**Data extracted from a collection**
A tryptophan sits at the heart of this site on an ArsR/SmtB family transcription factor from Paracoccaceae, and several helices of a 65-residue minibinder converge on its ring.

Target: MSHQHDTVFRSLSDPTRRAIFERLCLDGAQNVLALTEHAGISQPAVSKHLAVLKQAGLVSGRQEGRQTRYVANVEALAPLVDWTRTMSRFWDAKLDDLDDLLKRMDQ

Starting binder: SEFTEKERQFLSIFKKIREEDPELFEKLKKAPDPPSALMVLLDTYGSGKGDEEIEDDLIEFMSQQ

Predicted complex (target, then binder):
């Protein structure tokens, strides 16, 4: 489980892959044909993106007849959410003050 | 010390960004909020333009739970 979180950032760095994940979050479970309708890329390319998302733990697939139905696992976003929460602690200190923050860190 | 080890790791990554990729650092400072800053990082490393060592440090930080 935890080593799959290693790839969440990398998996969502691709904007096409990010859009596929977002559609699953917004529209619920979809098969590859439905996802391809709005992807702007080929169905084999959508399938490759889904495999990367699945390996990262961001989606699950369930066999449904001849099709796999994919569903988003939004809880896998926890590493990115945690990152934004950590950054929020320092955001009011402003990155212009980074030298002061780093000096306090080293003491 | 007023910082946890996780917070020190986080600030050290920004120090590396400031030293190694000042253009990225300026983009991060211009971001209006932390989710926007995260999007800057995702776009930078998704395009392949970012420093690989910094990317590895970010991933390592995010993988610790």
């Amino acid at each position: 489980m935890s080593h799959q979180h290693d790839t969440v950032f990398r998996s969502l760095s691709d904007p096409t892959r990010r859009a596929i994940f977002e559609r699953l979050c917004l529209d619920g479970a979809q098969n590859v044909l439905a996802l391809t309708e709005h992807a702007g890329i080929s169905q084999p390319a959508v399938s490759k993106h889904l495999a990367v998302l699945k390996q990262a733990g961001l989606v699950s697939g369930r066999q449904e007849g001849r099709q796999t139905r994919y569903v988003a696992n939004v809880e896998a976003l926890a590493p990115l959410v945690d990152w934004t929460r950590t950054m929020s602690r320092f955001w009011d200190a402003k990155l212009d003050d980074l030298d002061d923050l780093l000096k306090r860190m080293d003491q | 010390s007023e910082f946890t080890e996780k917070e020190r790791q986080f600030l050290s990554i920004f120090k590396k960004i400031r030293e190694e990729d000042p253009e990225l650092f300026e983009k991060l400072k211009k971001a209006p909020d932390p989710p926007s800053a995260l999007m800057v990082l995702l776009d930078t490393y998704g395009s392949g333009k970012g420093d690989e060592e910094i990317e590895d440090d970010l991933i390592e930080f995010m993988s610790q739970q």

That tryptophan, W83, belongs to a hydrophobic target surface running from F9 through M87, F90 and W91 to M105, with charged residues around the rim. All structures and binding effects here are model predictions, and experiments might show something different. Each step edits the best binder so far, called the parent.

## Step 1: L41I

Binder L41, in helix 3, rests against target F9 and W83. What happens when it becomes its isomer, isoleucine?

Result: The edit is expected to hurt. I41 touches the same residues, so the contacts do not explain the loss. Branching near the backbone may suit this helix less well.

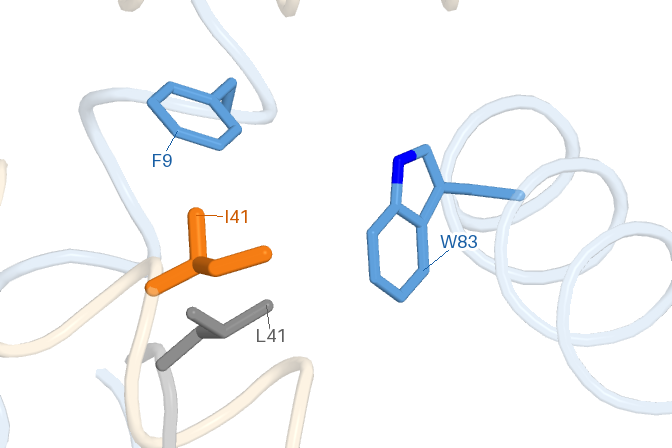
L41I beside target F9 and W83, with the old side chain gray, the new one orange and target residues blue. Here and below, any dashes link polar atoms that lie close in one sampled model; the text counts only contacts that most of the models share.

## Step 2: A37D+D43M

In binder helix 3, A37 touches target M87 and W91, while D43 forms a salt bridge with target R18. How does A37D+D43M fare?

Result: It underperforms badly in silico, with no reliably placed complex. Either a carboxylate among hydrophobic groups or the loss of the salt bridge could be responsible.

**Aim of the exercise**
What lines above contain the word "Result"? Please copy each one.

**Problem solution**
Result: The edit is expected to hurt. I41 touches the same residues, so the contacts do not explain the loss. Branching near the backbone may suit this helix less well.
Result: It underperforms badly in silico, with no reliably placed complex. Either a carboxylate among hydrophobic groups or the loss of the salt bridge could be responsible.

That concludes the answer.